On surgery day, Underwood and his family walked into the hospital through a haze of snow, and suddenly, “it got real,” he says. The surgery began on January 5, around 7:30 in the morning. The next day, he was taken from the operating room with a brand new face.

He saw his new face for the first time about 10 days after surgery and was “blown away,” he says. “From having just a hole for a mouth, a couple teeth, and no nose, to having all of that almost overnight… It was definitely a relief. I feel really lucky to get something like this.”

Underwood feels a lot better mentally too. He manages his mental health through therapy and medication, and he knows he can always count on his family for support. “I still have bad days and good days, I think just like anybody else, but overall it’s a lot better.”

He’s also still learning to use his new face. At a press conference at NYU Langone in November, Dr. Rodriguez compared the feeling in Underwood’s facial muscles for the first few months post-surgery to being on novocaine. He continues to work on using his new facial muscles through physical therapy, a process that could take three to five years.

Along with his new face, Underwood has developed a special bond with Will Fisher’s family, and Bailey-Potter says she knows they’ll have that connection forever. 

“Being a part of this experience has been a source of strength for me during a very difficult time,” Fisher’s mother, Sally, said in a statement released by NYU Langone. “I don’t think I would have survived Will’s death if not for Cameron. Cameron has his whole life ahead of him—and I love the idea that Willie is helping him have a better life.”
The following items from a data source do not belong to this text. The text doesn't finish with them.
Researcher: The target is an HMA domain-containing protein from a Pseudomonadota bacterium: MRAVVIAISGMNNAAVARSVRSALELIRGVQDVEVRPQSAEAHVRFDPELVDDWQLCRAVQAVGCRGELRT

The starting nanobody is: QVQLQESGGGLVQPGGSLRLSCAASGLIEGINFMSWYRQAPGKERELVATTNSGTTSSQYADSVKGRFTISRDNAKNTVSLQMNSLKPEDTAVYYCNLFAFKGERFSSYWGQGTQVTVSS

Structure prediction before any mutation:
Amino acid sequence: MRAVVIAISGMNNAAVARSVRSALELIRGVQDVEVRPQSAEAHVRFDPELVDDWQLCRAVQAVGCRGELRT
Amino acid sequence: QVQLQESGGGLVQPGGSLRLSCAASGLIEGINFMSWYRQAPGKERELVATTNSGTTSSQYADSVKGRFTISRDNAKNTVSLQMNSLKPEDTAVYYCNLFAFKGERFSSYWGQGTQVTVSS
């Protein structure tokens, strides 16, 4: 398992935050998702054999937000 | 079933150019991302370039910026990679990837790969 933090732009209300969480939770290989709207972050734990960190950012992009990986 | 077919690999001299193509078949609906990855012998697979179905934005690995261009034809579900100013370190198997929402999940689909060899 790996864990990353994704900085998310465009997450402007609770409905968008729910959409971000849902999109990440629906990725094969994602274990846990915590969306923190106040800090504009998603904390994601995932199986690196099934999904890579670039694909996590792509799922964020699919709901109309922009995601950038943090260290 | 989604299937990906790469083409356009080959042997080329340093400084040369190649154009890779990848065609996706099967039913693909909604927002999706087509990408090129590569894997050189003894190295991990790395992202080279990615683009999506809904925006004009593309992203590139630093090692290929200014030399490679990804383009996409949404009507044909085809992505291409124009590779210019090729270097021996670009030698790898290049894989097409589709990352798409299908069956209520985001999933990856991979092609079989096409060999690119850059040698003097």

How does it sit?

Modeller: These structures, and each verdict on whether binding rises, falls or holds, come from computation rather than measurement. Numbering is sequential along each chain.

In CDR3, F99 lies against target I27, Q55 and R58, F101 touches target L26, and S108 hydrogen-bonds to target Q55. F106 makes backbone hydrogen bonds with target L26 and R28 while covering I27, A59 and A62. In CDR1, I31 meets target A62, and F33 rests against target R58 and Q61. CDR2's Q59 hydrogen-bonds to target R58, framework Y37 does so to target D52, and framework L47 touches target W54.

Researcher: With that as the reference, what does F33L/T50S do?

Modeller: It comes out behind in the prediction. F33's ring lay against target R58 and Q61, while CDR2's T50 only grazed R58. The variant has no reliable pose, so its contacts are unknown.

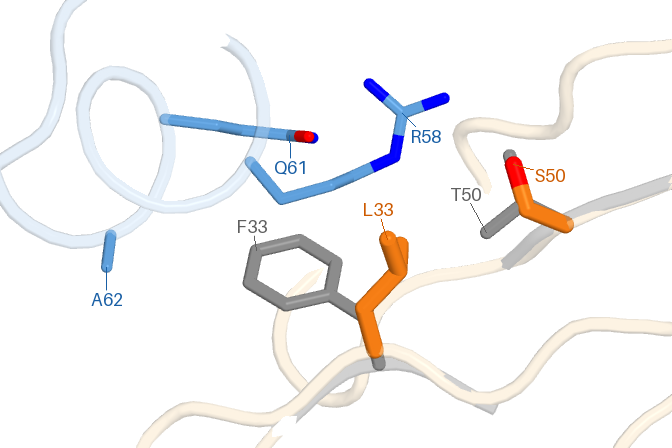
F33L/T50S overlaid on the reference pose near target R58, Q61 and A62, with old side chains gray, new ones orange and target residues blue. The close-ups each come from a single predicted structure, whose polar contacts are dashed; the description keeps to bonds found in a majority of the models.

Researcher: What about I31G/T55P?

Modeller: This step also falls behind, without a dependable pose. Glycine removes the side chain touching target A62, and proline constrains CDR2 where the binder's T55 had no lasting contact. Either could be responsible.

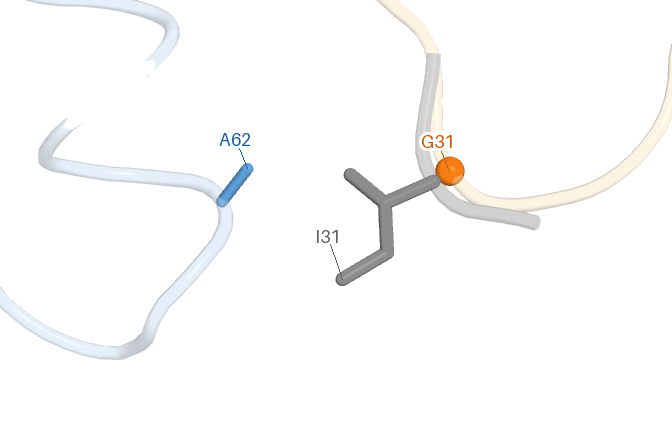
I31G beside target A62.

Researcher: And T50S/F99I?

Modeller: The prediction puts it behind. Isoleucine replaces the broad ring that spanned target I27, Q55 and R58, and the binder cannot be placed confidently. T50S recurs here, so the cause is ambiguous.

At the press conference in November, surrounded by both his own family and the Fishers, Underwood summed up his experience: “I think it’s important to share my story to help inspire others to have hope and seek help. I’m so grateful to have a face transplant, which has given me a second chance at life… I have been able to get back to many of the activities I love, like being outdoors, playing sports, and spending time with my friends and family. I hope to get back to work soon, too, and one day, to start a family… It hasn’t been easy, but it has been worth it.”